TASK DESCRIPTION: Go through the entries below and tally the lines containing the string "that"; report only the tally.

Recorded data
------------

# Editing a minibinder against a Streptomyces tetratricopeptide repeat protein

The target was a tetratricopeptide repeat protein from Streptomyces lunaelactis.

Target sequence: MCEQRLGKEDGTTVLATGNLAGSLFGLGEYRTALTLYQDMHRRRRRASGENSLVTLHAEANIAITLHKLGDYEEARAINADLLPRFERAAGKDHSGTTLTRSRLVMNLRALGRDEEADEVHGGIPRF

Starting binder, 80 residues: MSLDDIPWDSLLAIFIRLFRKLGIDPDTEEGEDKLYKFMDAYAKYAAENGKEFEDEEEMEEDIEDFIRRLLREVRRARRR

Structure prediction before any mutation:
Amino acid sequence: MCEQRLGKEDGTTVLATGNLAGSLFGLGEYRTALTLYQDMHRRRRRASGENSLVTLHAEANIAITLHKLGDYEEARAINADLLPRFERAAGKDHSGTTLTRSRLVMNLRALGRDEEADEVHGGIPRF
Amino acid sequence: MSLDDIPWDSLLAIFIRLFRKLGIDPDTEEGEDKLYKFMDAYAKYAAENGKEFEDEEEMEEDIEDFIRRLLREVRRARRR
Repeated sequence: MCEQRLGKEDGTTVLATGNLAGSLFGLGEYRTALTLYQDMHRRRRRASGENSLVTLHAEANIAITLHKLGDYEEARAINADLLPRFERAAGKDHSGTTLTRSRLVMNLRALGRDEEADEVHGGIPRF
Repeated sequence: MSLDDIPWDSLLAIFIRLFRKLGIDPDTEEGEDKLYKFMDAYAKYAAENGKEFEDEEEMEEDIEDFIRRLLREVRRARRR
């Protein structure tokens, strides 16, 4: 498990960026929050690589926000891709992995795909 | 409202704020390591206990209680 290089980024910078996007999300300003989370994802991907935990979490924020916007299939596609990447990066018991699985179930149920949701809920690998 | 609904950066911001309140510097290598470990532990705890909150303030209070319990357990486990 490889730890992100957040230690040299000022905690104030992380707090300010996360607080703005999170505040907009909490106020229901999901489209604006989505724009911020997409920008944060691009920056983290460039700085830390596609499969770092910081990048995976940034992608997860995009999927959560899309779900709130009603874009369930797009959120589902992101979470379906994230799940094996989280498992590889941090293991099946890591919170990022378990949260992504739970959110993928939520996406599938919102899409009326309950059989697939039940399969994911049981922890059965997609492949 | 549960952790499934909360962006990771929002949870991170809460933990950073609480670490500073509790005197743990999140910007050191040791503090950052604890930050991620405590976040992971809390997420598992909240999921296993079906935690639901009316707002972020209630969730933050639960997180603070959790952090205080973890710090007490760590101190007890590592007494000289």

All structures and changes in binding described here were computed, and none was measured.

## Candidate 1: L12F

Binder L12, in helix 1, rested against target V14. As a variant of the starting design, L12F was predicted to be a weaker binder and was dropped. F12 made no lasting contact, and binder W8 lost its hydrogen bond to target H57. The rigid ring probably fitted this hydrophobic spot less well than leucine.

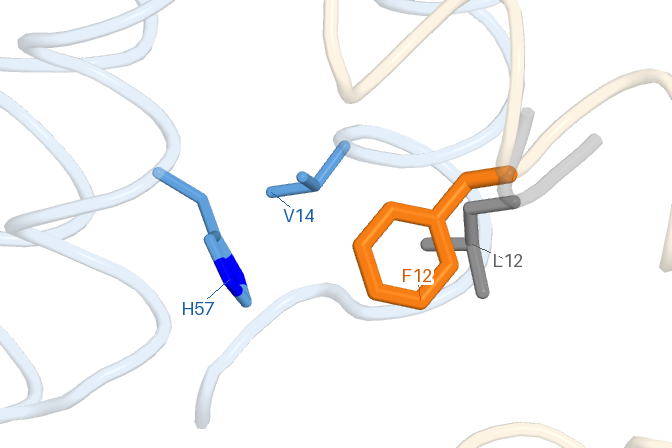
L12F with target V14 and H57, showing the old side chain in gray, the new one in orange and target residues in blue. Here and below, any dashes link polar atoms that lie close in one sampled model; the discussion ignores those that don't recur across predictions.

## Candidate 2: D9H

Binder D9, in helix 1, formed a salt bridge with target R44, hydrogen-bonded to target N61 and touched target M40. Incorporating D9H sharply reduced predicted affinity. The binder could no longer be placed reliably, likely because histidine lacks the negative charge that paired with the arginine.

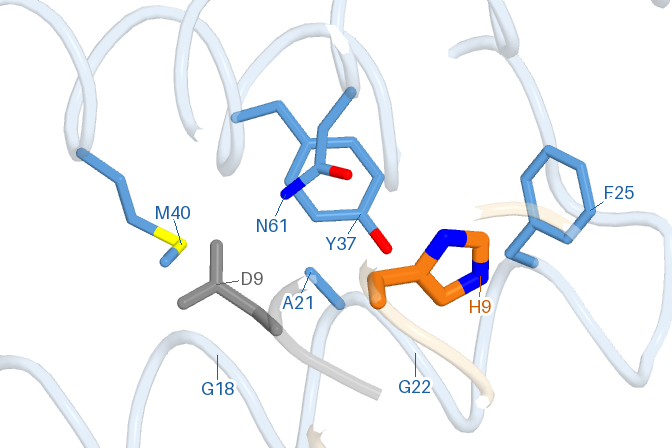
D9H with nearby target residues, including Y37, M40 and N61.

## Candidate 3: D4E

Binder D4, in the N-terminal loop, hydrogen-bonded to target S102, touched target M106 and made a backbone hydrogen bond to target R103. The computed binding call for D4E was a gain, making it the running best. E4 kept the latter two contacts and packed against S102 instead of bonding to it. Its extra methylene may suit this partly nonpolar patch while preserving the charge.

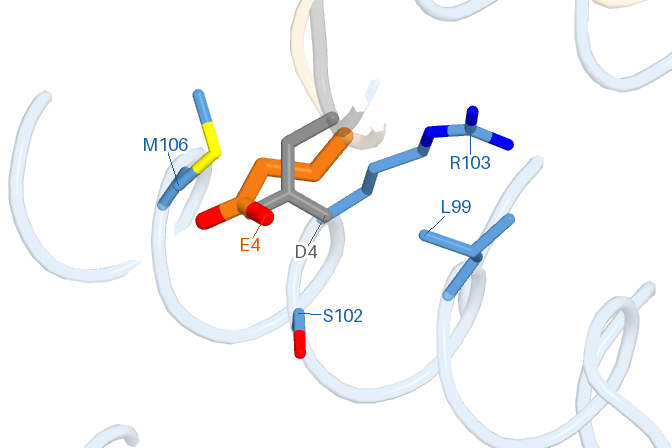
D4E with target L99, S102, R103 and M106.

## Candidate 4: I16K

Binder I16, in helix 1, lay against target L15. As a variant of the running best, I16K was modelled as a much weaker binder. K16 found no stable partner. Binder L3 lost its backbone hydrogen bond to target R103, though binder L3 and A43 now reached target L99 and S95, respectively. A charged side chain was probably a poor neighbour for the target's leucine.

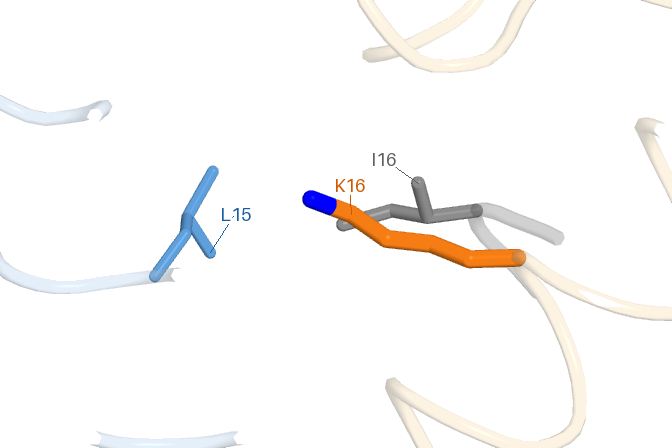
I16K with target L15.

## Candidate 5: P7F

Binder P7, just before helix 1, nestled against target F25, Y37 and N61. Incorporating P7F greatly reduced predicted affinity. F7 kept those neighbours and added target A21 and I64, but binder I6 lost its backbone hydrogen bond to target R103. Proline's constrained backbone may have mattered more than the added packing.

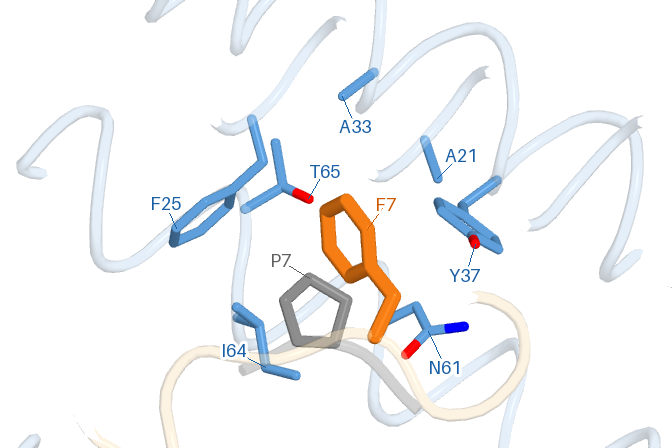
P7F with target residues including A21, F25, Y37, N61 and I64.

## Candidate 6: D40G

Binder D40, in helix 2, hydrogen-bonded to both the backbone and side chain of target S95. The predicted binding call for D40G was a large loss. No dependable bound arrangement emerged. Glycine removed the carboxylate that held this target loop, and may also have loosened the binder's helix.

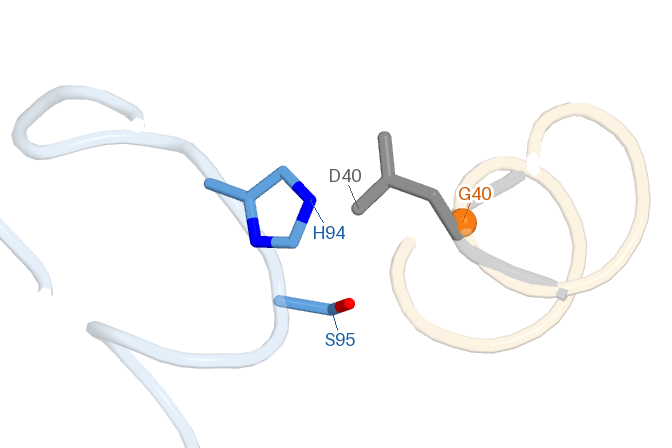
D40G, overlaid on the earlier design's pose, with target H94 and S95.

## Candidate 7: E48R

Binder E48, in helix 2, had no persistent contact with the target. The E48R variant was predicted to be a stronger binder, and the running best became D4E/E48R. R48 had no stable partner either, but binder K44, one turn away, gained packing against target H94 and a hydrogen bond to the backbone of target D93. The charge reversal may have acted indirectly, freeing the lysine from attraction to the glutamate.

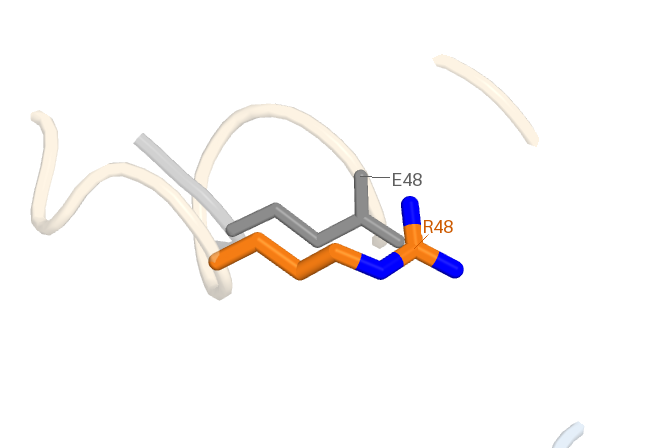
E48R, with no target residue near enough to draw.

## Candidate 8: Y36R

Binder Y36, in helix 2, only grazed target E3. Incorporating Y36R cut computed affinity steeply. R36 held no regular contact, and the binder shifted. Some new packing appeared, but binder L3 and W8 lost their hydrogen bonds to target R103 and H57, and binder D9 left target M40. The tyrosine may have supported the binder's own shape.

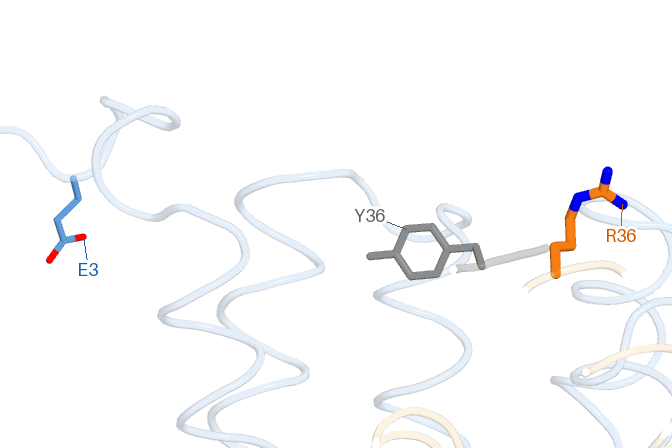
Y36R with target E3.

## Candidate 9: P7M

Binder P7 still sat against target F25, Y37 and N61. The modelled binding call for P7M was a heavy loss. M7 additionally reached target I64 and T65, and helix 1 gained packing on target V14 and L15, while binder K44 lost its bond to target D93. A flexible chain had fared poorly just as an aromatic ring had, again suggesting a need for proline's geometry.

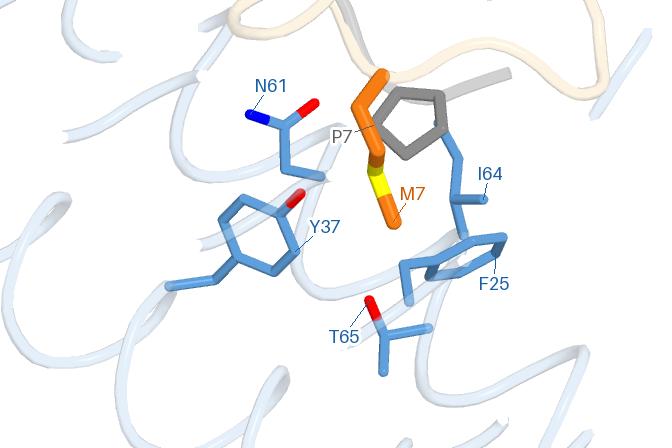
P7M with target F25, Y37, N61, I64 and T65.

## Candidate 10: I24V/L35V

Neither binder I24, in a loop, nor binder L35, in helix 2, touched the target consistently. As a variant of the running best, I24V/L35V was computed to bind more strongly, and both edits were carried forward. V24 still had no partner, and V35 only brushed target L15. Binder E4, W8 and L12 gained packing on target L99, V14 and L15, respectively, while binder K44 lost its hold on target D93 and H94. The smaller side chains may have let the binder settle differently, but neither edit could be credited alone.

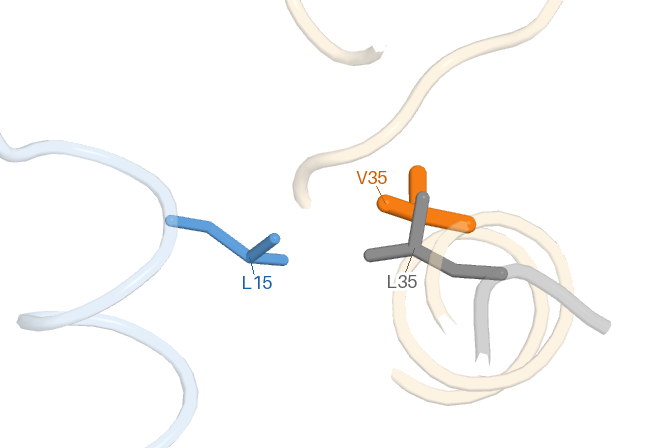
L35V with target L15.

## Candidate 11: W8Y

------------

YOUR SOLUTION: 3